We are in the twilight of an era. Many of us, if we are observant, can see the sun setting on a vast array of ideas and a previously-powerful set of ideologies. Memes that are as old as man and thoughts only recently born are giving way to a new order, one not yet consumated but brimming with its own potential energy. Some ideas will carry over, and some will perish in the night. That we know not which is cause for some concern.

Peggy Noonan senses the twilight in her recent essay:
I think there is an unspoken subtext in our national political culture right now. In fact I think it's a subtext to our society. I think that a lot of people are carrying around in their heads, unarticulated and even in some cases unnoticed, a sense that the wheels are coming off the trolley and the trolley off the tracks. That in some deep and fundamental way things have broken down and can't be fixed, or won't be fixed any time soon...

I'm not talking about "Plamegate." As I write no indictments have come up. I'm not talking about "Miers." I mean . . . the whole ball of wax. Everything. Cloning, nuts with nukes, epidemics; the growing knowledge that there's no such thing as homeland security; the fact that we're leaving our kids with a bill no one can pay.
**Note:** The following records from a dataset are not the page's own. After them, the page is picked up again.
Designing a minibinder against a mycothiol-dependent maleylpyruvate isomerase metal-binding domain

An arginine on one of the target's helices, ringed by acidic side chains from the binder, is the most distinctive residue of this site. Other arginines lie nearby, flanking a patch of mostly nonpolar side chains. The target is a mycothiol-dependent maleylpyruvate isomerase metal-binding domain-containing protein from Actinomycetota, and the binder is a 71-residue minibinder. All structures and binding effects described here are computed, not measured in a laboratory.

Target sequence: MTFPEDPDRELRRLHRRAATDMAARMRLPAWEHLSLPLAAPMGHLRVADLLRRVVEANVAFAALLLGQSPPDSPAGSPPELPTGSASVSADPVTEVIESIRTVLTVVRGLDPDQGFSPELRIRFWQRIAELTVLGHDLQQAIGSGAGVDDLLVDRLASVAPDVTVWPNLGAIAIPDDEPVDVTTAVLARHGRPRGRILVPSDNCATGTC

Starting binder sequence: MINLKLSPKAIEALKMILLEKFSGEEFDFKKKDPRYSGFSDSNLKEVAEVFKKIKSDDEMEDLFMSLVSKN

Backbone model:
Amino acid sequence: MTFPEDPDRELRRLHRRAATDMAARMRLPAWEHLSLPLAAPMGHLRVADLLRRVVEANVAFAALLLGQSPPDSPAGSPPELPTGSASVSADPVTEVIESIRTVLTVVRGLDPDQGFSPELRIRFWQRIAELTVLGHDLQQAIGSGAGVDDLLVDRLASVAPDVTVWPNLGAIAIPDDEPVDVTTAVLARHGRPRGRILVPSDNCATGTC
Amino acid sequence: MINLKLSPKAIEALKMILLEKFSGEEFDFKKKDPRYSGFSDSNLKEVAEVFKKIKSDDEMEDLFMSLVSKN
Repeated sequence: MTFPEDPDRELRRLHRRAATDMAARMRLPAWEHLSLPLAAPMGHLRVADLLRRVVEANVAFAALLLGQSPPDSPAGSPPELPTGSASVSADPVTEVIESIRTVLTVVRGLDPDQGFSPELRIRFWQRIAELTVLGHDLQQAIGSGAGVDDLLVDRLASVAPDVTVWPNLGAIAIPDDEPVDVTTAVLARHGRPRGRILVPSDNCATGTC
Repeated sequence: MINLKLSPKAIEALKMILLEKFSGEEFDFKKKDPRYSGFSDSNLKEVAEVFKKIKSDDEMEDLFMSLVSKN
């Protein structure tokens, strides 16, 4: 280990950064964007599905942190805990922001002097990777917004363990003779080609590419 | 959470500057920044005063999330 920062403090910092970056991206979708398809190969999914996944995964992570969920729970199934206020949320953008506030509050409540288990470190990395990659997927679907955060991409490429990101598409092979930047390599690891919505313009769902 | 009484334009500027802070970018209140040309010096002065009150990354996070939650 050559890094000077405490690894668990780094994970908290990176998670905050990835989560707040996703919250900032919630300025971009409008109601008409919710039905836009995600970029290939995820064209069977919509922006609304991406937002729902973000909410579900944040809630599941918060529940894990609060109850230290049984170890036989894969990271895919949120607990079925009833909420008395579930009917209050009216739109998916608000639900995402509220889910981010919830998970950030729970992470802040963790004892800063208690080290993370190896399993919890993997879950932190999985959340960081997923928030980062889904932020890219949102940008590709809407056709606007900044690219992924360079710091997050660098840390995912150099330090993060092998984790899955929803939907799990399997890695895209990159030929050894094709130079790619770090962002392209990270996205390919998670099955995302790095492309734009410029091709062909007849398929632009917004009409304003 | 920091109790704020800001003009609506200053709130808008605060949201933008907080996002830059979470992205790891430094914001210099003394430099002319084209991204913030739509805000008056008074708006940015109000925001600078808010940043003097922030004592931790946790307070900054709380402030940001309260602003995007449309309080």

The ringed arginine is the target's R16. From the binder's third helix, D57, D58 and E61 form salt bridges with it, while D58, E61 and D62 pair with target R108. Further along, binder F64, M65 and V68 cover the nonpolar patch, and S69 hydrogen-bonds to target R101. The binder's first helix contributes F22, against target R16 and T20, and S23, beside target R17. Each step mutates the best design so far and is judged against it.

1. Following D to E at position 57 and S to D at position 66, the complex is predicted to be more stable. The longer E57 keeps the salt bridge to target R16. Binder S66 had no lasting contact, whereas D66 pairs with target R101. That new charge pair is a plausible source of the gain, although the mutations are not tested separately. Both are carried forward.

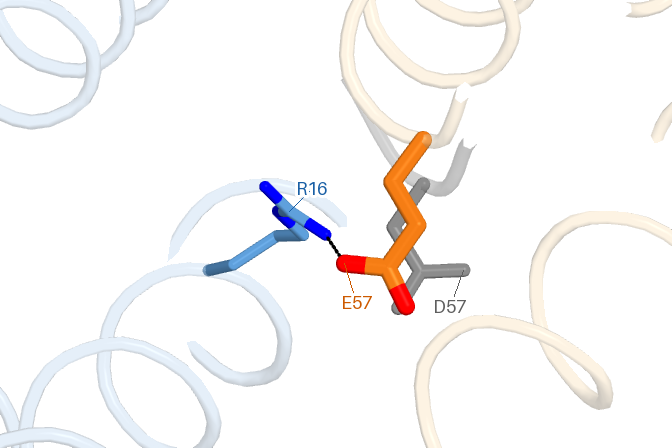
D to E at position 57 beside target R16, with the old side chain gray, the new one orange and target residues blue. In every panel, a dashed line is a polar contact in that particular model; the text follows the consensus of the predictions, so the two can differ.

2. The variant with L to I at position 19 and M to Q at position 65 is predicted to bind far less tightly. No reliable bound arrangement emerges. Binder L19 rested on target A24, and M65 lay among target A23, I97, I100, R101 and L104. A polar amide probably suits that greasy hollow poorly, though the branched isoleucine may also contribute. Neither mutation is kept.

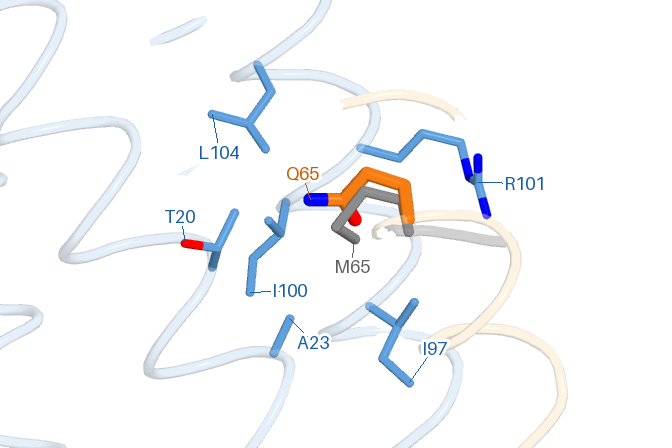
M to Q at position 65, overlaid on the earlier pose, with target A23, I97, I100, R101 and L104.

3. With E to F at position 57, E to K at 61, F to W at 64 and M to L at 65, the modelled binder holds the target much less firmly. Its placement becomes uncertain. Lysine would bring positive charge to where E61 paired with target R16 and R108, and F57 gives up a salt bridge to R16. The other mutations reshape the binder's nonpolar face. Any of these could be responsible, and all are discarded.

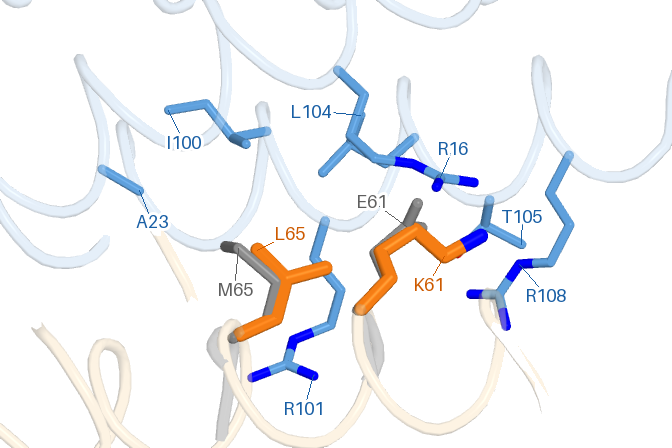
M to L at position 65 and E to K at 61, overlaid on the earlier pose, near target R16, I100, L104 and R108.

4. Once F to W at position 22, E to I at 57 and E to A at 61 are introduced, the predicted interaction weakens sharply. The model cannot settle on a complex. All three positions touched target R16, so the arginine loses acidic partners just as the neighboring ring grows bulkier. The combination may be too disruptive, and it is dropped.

A sense of unreality in our courts so deep that they think they can seize grandma's house to build a strip mall; our media institutions imploding--the spectacle of a great American newspaper, the New York Times, hurtling off its own tracks, as did CBS. The fear of parents that their children will wind up disturbed, and their souls actually imperiled, by the popular culture in which we are raising them...

I have wondered if it hasn't all gotten too big, too complicated, too crucial, too many-fronted, too . . . impossible...
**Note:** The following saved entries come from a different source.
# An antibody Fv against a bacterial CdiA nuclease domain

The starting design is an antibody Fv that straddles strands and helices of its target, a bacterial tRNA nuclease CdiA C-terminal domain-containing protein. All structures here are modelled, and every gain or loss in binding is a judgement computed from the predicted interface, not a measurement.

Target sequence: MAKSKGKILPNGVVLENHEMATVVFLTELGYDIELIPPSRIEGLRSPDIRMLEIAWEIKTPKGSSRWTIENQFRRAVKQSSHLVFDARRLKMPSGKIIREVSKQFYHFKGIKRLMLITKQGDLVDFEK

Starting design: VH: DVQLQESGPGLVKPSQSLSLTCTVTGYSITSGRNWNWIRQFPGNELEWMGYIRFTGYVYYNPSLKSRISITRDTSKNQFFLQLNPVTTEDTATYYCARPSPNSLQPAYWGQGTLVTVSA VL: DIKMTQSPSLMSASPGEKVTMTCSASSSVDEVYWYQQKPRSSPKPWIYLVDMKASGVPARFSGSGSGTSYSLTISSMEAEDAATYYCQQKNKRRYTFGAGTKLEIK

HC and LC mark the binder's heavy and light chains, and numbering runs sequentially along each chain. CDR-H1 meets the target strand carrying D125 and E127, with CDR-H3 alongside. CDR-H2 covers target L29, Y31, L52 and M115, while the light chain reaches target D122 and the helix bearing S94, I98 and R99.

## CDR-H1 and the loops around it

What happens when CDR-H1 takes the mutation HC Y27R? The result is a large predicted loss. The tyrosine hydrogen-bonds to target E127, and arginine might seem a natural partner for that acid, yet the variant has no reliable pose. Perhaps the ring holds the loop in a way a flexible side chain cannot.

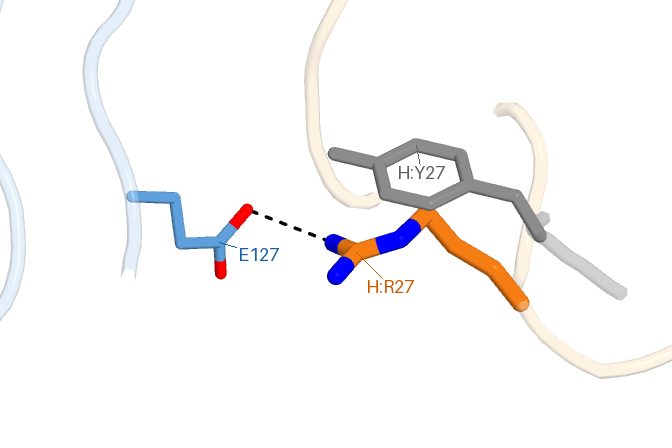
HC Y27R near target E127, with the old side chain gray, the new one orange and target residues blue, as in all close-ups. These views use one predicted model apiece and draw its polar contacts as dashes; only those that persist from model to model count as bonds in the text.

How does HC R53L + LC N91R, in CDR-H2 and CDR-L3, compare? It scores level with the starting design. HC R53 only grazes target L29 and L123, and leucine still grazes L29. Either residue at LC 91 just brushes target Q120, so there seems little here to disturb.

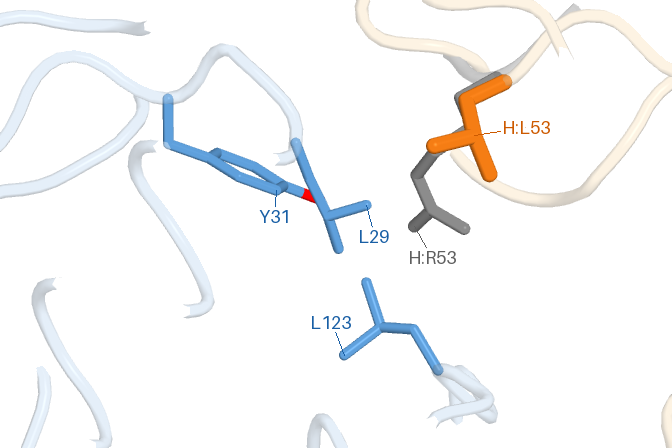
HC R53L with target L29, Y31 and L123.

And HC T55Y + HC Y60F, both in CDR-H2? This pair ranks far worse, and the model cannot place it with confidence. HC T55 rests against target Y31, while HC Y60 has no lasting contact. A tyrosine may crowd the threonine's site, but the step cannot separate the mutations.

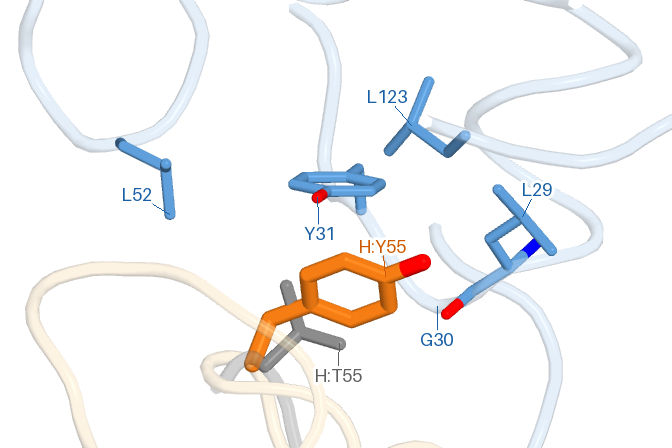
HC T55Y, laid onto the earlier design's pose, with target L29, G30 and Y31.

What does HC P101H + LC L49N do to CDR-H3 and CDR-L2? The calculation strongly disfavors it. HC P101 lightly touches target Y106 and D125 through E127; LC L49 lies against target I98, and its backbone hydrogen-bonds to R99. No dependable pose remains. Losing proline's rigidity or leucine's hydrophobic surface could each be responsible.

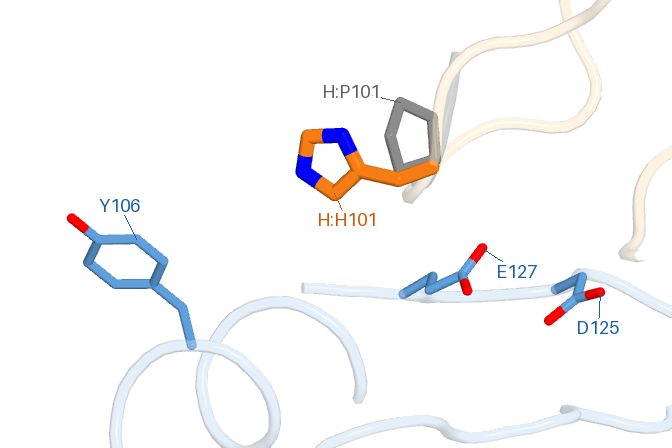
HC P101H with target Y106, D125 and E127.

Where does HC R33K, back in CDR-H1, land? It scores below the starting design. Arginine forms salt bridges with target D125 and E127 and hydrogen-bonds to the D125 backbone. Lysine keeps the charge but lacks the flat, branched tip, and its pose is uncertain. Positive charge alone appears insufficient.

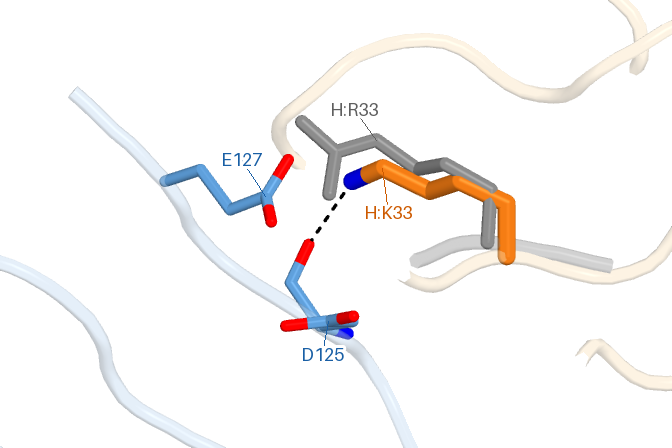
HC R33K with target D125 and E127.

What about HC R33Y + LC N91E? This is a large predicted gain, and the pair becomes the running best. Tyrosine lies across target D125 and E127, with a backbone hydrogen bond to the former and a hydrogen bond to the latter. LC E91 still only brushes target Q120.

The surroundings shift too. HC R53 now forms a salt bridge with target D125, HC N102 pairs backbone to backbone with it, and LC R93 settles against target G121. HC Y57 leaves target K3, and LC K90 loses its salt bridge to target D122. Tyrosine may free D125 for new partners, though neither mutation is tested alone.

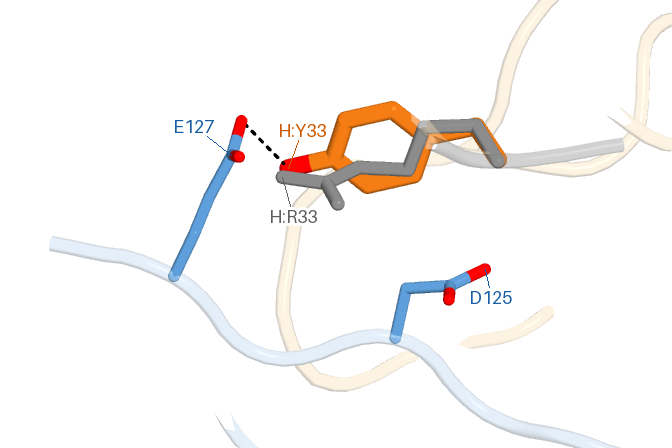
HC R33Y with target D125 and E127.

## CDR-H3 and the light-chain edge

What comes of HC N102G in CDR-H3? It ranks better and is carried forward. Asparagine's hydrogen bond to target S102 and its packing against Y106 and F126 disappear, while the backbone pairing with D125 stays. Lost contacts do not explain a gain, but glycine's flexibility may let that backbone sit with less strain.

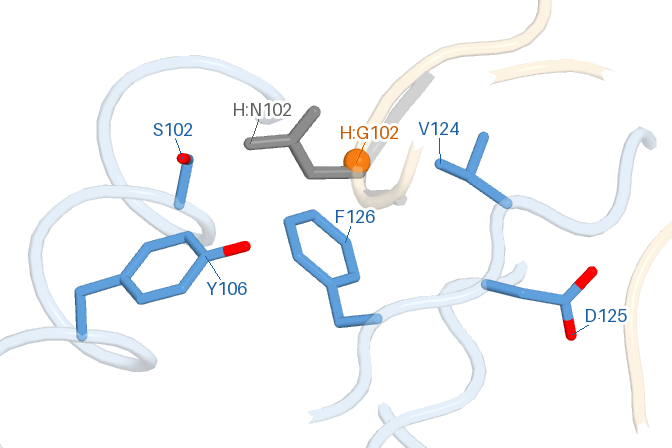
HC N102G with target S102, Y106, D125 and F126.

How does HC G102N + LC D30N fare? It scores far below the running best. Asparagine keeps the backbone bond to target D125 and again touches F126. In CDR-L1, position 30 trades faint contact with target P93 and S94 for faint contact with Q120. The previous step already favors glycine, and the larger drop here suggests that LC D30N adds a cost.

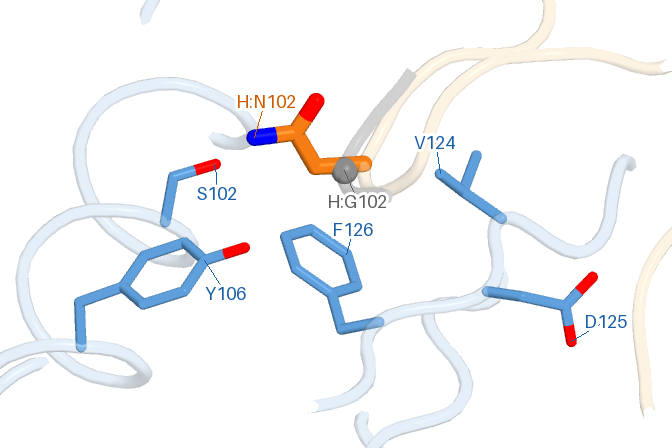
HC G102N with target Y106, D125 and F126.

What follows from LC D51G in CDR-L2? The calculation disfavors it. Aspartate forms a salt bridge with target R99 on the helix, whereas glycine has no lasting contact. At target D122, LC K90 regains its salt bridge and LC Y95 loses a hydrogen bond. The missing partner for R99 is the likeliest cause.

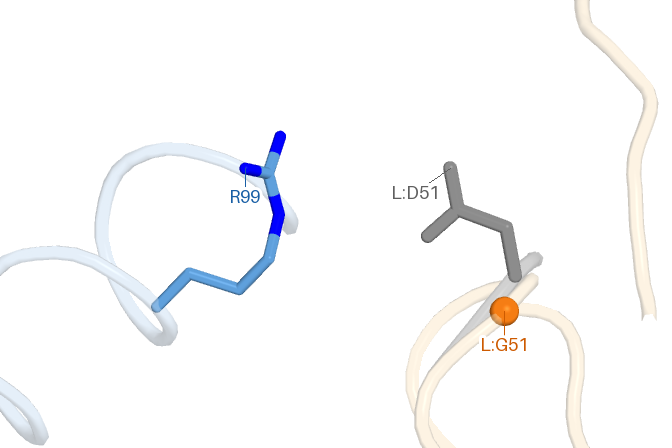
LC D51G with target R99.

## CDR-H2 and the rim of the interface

Our elites, our educated and successful professionals, are the ones who are supposed to dig us out and lead us. I refer specifically to the elites of journalism and politics, the elites of the Hill and at Foggy Bottom and the agencies, the elites of our state capitals, the rich and accomplished and successful of Washington, and elsewhere. I have a nagging sense, and think I have accurately observed, that many of these people have made a separate peace. That they're living their lives and taking their pleasures and pursuing their agendas; that they're going forward each day with the knowledge, which they hold more securely and with greater reason than nonelites, that the wheels are off the trolley and the trolley's off the tracks, and with a conviction, a certainty, that there is nothing they can do about it.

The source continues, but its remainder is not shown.